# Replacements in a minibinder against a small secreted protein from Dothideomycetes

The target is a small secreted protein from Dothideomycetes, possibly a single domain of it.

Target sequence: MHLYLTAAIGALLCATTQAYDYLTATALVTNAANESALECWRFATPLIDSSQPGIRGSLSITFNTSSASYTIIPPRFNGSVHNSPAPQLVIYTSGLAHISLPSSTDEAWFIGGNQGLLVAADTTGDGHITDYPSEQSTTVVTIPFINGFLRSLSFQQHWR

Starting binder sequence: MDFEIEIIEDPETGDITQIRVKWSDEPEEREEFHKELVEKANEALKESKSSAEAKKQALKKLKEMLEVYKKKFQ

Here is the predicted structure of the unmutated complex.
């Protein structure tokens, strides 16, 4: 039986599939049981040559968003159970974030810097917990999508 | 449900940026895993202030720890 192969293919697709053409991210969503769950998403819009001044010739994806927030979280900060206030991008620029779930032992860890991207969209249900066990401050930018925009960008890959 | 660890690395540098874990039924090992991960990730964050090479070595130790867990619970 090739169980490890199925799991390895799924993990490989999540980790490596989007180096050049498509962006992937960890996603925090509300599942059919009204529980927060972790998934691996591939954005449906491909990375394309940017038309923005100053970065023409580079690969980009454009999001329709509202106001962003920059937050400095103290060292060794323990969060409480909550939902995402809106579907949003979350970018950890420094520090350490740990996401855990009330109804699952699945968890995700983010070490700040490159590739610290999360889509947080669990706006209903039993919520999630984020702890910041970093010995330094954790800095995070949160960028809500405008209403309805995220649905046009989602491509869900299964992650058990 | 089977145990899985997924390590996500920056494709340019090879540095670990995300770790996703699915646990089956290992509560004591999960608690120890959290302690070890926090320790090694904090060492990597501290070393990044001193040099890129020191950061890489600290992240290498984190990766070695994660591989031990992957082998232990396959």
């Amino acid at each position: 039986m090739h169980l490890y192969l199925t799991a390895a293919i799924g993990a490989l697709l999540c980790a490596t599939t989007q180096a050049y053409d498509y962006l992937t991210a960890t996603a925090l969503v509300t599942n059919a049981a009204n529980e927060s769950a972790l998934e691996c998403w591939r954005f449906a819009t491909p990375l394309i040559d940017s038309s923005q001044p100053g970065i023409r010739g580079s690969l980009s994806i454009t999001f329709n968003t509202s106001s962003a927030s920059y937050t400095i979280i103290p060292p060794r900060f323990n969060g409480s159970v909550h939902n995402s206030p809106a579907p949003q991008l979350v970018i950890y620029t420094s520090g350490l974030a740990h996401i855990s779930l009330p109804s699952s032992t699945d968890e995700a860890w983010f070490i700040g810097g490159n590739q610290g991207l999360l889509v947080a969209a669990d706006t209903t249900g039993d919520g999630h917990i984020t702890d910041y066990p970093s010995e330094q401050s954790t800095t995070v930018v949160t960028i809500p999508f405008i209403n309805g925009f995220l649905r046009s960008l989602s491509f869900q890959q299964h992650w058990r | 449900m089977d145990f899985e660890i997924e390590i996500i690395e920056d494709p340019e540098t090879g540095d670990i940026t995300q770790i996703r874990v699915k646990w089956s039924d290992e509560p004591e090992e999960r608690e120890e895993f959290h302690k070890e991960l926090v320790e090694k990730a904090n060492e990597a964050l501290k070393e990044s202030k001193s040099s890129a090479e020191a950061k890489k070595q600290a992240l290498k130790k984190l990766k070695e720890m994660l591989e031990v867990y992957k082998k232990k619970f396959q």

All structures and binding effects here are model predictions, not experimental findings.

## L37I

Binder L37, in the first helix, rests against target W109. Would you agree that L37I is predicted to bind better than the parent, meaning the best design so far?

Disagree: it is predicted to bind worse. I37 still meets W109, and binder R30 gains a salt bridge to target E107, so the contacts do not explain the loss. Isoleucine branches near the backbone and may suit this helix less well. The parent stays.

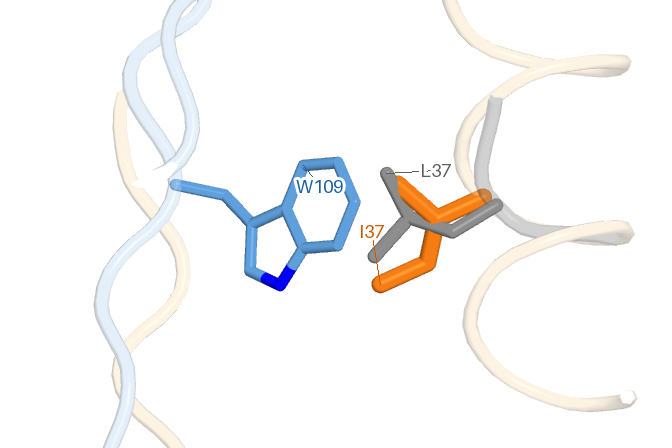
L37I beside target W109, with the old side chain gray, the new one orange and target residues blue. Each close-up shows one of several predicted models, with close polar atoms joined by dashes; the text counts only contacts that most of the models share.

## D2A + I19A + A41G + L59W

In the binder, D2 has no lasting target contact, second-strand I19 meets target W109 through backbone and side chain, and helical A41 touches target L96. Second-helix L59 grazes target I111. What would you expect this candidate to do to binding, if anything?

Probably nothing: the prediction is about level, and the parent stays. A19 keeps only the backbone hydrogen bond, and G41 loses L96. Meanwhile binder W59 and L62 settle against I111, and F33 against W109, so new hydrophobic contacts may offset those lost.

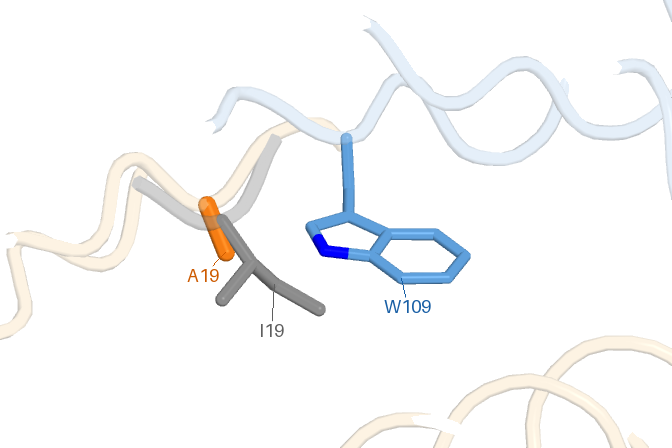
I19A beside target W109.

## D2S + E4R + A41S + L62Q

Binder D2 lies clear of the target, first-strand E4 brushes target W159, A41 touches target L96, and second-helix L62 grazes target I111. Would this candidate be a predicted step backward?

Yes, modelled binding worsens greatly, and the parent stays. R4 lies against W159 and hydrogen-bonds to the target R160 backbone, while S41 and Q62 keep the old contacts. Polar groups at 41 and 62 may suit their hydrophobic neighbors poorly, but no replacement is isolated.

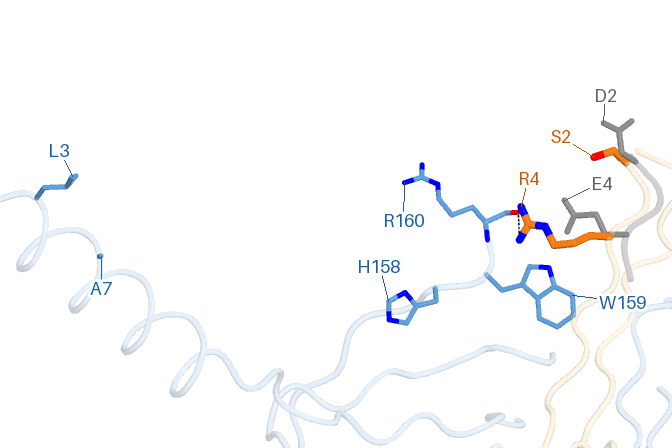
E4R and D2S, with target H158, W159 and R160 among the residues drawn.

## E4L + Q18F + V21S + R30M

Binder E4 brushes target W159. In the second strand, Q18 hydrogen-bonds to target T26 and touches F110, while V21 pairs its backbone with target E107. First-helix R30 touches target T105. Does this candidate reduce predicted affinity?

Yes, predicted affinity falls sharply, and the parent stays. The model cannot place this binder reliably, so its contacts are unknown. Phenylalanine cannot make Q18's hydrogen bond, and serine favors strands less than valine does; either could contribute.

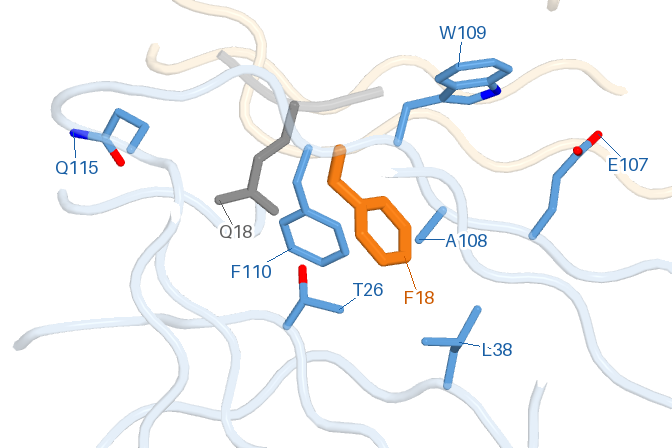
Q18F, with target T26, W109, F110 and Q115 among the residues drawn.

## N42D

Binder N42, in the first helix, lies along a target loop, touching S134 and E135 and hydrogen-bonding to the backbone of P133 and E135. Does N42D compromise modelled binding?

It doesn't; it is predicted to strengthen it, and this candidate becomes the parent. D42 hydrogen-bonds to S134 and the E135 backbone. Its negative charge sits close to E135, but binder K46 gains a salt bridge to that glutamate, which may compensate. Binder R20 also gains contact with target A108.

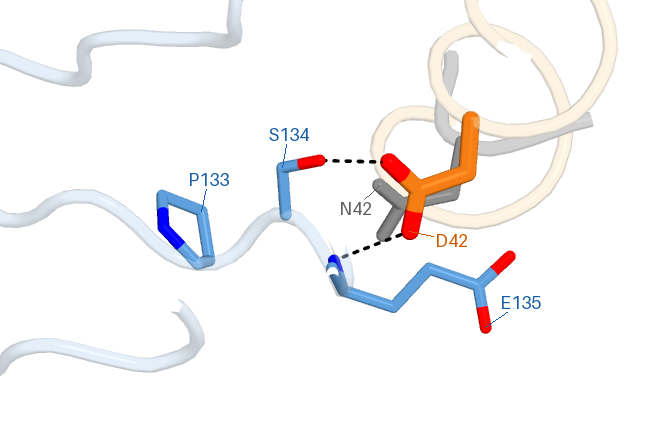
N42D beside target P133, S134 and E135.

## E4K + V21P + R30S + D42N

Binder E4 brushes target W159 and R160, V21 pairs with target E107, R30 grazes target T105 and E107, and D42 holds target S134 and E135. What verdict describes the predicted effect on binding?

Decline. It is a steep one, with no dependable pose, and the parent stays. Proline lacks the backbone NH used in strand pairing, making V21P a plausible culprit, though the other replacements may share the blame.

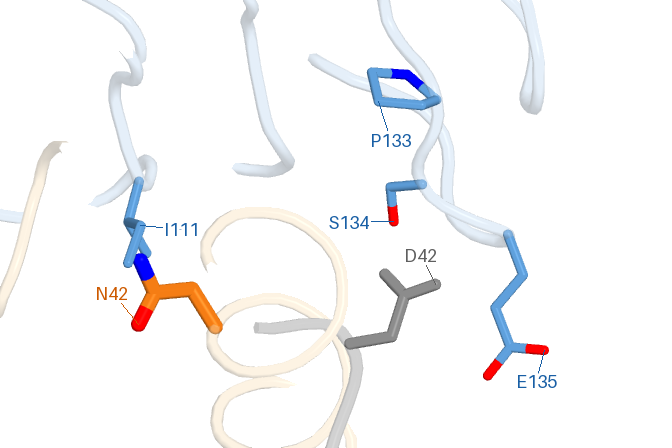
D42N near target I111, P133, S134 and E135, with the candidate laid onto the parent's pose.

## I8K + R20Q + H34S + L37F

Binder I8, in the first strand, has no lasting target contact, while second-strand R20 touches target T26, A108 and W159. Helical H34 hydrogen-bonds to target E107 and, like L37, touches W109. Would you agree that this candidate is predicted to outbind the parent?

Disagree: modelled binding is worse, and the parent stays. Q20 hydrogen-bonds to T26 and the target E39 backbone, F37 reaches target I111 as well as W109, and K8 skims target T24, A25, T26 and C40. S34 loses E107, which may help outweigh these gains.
::::
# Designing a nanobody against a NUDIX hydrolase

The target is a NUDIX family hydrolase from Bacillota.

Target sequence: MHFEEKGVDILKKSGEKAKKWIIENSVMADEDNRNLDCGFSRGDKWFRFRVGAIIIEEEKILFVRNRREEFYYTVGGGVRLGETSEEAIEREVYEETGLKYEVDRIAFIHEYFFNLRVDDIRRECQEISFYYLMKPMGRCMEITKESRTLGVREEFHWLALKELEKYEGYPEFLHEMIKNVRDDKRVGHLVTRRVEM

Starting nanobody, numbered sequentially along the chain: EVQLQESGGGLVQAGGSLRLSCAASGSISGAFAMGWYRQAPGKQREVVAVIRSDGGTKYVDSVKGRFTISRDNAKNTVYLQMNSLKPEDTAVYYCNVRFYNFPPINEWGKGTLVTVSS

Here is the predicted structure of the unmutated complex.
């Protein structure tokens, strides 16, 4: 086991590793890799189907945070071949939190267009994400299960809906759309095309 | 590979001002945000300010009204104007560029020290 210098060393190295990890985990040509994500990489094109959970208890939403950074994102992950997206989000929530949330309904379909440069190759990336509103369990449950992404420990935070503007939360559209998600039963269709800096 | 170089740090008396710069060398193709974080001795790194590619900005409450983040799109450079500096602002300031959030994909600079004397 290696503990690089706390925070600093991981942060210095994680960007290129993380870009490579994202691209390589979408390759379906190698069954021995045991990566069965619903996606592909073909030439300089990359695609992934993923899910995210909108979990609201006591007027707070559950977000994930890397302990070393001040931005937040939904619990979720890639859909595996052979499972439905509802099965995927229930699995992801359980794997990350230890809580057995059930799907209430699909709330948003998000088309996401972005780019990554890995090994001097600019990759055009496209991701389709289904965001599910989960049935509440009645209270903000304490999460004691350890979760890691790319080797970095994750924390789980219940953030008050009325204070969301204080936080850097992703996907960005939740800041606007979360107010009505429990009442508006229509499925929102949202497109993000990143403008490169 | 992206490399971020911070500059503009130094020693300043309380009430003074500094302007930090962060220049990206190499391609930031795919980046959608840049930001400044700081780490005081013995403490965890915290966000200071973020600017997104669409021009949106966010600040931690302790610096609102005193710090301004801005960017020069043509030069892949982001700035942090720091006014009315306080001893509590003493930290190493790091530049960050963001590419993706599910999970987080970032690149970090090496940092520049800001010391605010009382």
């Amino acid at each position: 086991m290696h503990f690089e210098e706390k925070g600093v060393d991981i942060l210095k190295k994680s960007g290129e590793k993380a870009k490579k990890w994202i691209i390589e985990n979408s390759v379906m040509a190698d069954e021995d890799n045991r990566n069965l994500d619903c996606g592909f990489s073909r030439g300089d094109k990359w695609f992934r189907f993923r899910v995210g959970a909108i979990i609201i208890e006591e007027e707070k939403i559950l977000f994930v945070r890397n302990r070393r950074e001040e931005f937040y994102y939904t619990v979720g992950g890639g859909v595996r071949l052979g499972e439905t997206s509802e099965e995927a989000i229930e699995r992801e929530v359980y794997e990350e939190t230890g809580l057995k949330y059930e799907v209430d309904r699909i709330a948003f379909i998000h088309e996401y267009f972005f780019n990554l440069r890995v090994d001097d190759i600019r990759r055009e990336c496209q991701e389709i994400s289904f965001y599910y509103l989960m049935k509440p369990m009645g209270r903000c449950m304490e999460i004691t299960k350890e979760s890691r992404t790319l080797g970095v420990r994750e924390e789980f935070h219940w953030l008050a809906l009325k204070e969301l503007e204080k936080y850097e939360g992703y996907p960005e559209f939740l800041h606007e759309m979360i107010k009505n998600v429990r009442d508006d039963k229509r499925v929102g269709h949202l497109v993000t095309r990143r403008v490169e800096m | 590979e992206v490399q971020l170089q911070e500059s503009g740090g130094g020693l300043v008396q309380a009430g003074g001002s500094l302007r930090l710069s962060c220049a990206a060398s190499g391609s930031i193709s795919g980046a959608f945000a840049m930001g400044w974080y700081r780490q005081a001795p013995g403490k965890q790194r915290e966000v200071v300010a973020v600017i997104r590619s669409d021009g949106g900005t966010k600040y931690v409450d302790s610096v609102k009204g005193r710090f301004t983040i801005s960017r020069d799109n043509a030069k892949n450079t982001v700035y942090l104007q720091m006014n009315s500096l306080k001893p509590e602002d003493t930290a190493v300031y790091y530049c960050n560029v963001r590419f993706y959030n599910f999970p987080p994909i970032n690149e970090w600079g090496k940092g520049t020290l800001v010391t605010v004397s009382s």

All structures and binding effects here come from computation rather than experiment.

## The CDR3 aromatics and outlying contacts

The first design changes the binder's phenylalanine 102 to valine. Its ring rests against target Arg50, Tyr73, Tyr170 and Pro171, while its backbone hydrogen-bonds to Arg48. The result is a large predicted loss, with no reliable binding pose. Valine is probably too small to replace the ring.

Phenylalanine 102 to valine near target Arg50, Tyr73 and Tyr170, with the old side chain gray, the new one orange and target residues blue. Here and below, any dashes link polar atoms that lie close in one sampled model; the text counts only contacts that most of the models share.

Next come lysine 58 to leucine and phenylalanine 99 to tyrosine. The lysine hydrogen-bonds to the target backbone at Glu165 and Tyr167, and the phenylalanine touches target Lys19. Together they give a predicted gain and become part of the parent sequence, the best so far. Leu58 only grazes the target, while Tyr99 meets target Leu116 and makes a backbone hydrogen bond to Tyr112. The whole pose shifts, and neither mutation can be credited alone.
::::
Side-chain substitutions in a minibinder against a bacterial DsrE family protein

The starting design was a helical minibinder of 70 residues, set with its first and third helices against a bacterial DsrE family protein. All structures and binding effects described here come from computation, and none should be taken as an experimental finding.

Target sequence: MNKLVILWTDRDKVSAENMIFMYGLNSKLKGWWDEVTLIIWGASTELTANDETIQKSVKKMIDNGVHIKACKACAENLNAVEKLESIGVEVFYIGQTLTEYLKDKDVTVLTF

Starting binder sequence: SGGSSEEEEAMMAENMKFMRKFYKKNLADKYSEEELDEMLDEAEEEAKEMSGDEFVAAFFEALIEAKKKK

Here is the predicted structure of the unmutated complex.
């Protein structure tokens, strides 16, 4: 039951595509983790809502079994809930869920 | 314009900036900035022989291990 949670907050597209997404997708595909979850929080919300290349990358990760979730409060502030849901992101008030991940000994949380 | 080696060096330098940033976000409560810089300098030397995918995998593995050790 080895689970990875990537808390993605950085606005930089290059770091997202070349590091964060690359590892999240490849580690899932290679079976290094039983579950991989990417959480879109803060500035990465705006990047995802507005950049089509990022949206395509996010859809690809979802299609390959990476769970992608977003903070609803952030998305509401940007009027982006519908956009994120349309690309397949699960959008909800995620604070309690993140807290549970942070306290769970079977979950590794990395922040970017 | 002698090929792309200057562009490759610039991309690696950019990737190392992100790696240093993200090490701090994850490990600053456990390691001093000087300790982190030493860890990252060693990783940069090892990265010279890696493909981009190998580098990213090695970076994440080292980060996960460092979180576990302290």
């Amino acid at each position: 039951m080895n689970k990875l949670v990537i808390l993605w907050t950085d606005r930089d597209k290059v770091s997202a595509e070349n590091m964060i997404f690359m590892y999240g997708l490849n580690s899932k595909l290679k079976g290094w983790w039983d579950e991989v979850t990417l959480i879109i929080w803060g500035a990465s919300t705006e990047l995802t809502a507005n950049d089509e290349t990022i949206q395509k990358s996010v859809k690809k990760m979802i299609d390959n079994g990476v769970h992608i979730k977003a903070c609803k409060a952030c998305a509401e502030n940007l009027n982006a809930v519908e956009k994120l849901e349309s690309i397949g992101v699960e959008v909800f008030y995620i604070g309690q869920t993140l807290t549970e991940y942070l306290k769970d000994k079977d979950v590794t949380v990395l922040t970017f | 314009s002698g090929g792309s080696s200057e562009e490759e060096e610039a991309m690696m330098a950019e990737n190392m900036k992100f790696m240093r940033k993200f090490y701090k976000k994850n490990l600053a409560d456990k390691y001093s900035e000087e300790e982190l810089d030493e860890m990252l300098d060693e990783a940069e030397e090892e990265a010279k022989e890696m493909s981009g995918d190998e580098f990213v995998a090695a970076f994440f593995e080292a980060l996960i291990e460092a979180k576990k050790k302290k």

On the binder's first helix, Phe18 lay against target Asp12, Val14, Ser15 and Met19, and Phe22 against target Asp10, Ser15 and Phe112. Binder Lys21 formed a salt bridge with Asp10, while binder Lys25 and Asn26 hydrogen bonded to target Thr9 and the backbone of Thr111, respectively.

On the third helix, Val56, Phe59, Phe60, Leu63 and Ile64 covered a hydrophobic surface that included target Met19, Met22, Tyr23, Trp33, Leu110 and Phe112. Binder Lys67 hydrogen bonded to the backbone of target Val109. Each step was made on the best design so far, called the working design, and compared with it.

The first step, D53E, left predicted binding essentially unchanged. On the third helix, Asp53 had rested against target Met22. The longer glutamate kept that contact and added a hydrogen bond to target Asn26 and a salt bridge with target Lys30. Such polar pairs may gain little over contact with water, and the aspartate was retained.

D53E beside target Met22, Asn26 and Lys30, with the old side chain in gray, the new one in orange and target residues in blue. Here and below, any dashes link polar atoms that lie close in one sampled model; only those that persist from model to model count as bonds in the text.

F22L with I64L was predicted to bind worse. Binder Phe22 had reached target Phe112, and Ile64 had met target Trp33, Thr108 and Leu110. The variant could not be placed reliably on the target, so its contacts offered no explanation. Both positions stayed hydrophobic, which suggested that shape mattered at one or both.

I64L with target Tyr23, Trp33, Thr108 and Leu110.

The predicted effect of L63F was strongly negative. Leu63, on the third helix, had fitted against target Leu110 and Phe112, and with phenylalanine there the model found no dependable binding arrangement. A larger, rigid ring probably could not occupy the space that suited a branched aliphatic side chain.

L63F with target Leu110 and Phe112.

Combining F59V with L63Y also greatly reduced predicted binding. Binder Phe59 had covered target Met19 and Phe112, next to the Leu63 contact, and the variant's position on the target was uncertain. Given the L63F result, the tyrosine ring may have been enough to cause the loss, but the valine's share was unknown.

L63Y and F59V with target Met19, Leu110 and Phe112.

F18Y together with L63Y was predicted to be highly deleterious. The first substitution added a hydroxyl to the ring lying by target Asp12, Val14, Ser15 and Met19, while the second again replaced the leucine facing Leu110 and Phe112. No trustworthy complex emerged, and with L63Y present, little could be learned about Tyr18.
::::
#### TASK TO CARRY OUT
Look back over the material above and state how many lines hold the word "only". Write the number and nothing else.

#### YOUR SOLUTION
5